關鍵詞:檔案行動主義;檔案職業;社會正義;社群檔案;身份認同
分類號:G270
Research on the Content, Practice and Essence of Archival Activism
Su Li
( School of Cultural Heritage and Information Management of Shanghai University, Shanghai 200444 )
Abstract: Archival activism originated in the 1970s and it was nurtured in the context of social and cultural movements, the rise of postmodern archival science and the development of media activism. Archival activism argues that the archival profession needs to promote accountability and change in order to pursue social justice. This paper also summarizes the practices of archival activism from three perspectives: identity and affection, accountability and truth-revealing, and change for justice. This paper finds that the structural changes in social power structures in the network society, the reconceptualization of the function of archives, and the repositioning of the archival profession are the essence of archival activism.

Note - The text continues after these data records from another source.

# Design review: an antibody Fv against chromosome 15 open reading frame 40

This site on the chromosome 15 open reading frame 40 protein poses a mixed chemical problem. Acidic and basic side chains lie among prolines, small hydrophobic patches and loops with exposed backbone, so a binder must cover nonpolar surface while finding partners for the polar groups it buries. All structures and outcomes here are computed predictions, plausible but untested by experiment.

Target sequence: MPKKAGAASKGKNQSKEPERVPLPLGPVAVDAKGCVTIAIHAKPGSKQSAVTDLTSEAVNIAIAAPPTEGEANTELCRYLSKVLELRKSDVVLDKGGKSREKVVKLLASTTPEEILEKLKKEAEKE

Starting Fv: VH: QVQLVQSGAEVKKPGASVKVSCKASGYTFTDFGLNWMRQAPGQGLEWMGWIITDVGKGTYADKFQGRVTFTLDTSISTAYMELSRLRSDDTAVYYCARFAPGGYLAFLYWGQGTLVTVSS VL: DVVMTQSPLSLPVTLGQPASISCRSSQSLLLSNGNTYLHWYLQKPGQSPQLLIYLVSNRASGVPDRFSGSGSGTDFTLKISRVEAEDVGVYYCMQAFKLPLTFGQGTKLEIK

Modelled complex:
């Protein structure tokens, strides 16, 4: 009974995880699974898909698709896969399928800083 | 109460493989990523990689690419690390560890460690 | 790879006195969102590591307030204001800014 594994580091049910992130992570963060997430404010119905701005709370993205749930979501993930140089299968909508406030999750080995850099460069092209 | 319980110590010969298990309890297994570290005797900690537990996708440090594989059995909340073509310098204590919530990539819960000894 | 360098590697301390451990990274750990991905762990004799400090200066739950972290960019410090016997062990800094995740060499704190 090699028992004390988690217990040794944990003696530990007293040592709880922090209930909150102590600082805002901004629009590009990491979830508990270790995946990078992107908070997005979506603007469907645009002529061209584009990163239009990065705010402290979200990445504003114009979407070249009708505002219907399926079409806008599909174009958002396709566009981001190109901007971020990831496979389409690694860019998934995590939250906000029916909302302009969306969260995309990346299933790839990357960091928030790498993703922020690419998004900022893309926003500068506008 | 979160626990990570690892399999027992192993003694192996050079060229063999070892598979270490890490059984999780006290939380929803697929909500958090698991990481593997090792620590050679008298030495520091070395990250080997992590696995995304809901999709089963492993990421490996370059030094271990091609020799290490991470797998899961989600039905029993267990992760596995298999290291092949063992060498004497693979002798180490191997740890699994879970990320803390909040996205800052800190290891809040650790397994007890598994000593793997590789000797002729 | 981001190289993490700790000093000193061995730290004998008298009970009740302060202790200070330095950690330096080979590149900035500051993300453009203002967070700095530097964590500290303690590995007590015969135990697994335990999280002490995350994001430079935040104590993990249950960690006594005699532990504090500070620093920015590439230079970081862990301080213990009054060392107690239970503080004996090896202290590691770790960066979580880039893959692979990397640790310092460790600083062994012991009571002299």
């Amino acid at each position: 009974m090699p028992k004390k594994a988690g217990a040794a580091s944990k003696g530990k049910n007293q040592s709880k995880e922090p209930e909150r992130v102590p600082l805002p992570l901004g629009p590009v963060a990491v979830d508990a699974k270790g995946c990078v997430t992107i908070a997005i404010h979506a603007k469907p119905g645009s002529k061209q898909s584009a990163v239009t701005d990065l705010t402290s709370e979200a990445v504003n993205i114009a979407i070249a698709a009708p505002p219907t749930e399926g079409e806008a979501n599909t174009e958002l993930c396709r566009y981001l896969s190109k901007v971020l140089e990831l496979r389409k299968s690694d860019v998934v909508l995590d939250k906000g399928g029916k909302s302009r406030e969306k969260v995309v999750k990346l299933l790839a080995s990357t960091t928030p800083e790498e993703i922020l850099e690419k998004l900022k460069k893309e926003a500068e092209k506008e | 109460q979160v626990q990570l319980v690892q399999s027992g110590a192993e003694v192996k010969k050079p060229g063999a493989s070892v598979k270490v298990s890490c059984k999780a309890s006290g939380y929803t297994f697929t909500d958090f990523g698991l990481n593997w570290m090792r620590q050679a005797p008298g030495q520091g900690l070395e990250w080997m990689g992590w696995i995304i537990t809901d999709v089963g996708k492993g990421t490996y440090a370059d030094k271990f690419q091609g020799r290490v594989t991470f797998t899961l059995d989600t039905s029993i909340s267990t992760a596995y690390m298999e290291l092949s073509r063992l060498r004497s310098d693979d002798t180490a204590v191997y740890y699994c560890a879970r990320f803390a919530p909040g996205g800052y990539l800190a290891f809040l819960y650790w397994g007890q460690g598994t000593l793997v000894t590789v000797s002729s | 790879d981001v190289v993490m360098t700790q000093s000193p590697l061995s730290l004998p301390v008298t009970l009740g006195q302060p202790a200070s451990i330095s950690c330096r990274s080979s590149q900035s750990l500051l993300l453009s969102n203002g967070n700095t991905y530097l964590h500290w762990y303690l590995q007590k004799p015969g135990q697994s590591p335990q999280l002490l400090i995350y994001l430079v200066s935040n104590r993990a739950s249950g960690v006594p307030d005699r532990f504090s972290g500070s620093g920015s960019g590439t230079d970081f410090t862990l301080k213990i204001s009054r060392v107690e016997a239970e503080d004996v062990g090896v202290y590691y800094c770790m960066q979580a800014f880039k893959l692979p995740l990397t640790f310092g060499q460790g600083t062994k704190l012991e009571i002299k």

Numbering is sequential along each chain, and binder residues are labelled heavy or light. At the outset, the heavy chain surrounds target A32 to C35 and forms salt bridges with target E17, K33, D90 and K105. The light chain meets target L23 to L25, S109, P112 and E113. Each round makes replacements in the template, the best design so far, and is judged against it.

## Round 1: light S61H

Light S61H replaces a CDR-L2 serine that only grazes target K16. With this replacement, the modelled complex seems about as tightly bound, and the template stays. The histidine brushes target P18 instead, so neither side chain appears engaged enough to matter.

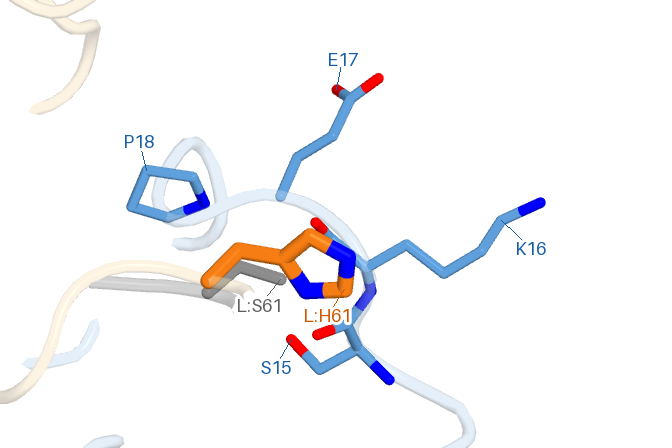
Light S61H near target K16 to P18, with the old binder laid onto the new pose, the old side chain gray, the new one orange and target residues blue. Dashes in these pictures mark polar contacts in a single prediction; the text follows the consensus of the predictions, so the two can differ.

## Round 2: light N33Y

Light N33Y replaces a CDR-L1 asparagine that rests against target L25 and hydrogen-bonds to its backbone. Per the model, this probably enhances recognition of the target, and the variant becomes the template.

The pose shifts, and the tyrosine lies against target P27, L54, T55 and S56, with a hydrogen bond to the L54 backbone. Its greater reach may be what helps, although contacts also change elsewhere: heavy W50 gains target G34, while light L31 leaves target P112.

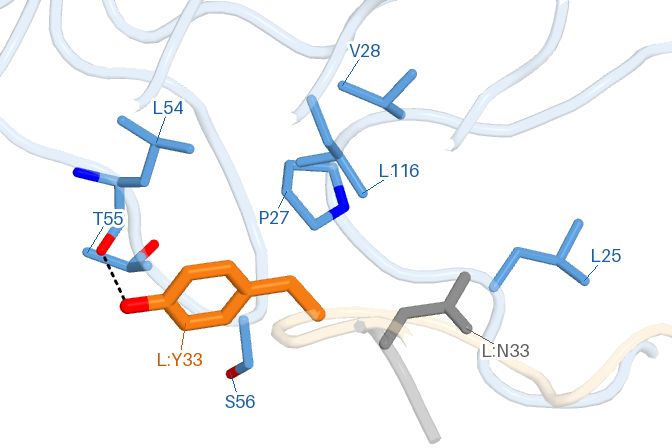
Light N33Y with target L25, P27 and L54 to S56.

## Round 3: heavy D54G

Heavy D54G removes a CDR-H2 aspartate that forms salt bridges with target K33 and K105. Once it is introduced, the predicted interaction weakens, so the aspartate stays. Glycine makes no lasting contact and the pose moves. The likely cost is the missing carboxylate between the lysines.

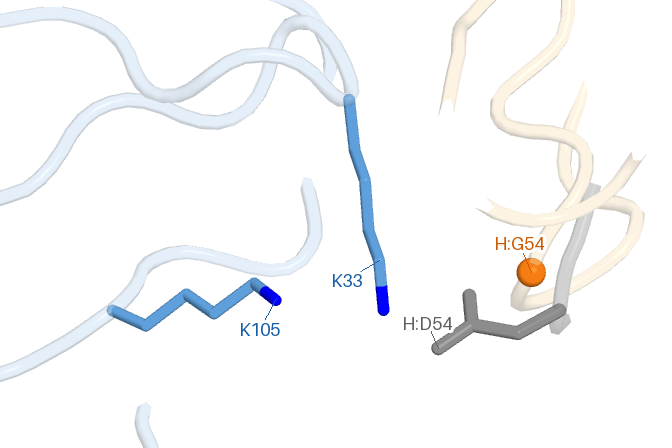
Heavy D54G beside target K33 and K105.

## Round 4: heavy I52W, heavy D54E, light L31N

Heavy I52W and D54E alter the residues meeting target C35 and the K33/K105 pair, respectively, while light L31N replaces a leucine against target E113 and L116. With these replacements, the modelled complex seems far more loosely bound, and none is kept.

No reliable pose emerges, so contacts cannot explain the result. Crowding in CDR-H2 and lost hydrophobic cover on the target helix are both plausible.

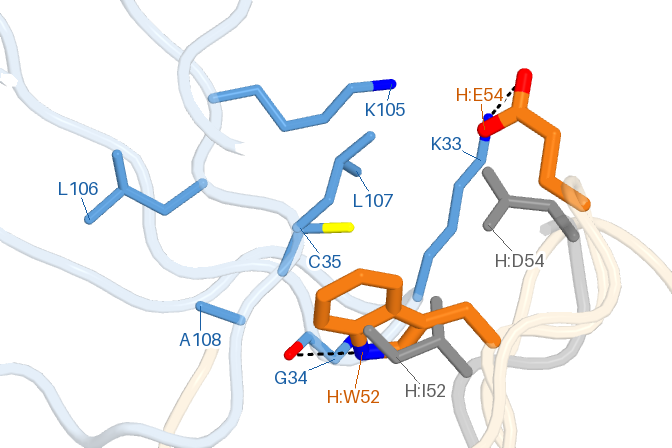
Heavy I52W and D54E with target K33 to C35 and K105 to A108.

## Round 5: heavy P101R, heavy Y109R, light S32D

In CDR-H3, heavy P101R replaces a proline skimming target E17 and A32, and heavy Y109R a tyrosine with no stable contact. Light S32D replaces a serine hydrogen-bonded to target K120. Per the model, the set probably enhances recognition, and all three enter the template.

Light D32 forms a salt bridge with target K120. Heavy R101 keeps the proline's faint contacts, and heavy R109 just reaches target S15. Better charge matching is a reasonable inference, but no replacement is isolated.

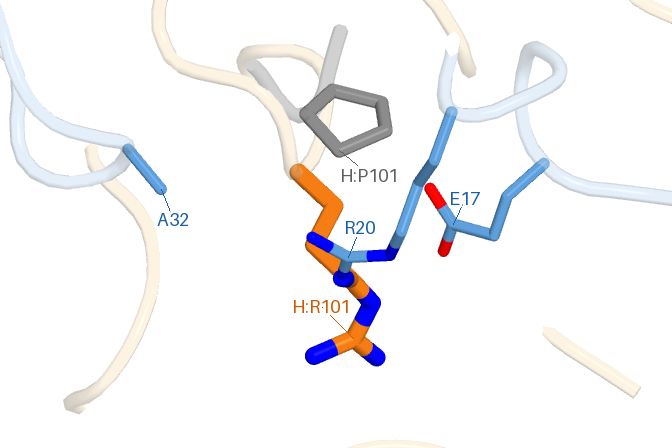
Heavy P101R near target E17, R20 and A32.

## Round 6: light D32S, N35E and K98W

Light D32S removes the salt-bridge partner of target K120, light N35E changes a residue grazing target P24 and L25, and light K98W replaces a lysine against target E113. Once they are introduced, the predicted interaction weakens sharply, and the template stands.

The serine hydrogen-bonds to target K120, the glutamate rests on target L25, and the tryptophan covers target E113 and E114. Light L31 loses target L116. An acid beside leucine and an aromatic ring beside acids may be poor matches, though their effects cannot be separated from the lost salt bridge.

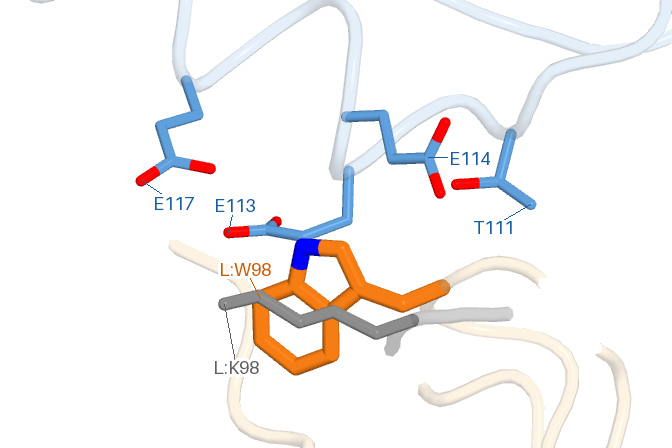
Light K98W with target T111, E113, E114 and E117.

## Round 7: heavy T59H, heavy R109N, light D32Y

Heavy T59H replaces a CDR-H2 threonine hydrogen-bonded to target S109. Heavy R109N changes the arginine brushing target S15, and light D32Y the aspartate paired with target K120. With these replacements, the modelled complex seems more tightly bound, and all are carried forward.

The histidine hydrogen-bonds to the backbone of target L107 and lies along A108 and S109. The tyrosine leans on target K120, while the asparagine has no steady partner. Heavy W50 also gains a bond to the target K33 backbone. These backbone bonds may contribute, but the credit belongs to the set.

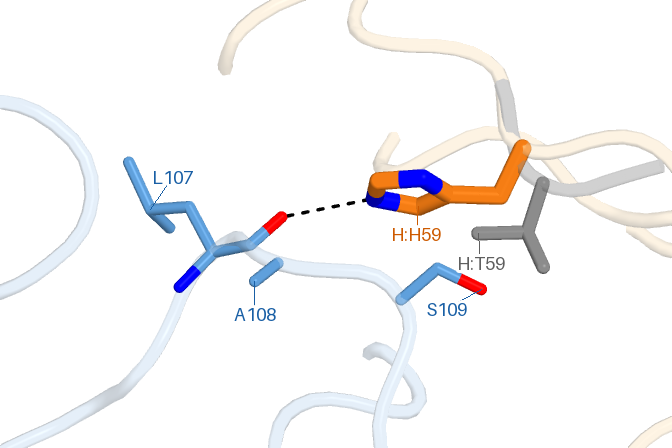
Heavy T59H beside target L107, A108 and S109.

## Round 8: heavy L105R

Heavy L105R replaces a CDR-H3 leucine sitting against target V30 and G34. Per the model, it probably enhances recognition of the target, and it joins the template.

Keywords: Archival Activism; Archival Profession; Social Justice; Community Archives; Identity
受當代社會思潮和后現代主義的影響,行動主義話語逐漸走進國外檔案領域,“檔案行動主義”(Archival Activism)成為近年來國外檔案學研究的熱點之一。國外檔案學界自20世紀90年代末開始關注“檔案行動主義”的相關話題,自2013年起研究成果逐年增多。近年來國內圍繞該話題也進行了初步探索[1-4],但現有研究僅針對“檔案行動主義”主要理念進行梳理或與某一具體視角相結合以對其表示贊同,缺少對“檔案行動主義”發展脈絡、相關實踐和實質等的深層次探究,為此本文通過梳理相關文獻與案例,探討上述問題并提出反思,以期為學界提供一個觀察檔案實踐的視角。
1 “檔案行動主義”的內涵、提出背景及發展
1.1 “檔案行動主義”的內涵解析
行動主義(Activism)是一個比較大的概念,可指一戰后一批表現主義者的文學批評話語和原則[5],也廣泛指個人或集體為改變社會而采取的實際行動。[6]在社會治理中,行動主義關注的是多元主體于治理網絡中共生共在的行動者系統的形塑。[7]“檔案行動主義”從字面上理解即“檔案”+“行動主義”。廣義上看,“檔案行動主義”就是用行動主義的視角來審視檔案現象、檔案學理論并指導檔案實踐;具體來看,“檔案行動主義”因其涉及到諸多行動主體并受不同的思想指引,難以達成一個統一的定義。不少學者也對其概念和內涵進行了討論,如Andrew Flinn和Ben Alexander[8]認為“檔案行動主義”的內涵有三方面:一是拒絕檔案職業的被動與中立,主張檔案職業的主動和參與;二是要求檔案機構和檔案工作者以社會正義為目標并采取行動,收集和記錄與政治、社會運動和活動團體有關的檔案;三是認為“檔案行動主義”的實踐是社會運動活動的一部分。而Joy Novak[9]認為“檔案行動主義”難以定義,需要在“檔案行動主義”的6個核心概念中來考察其內涵:(1)社會權力;(2)中立性/檔案透明度;(3)多樣性/包容性;(4)社區參與;(5)問責制;(6)開放政府。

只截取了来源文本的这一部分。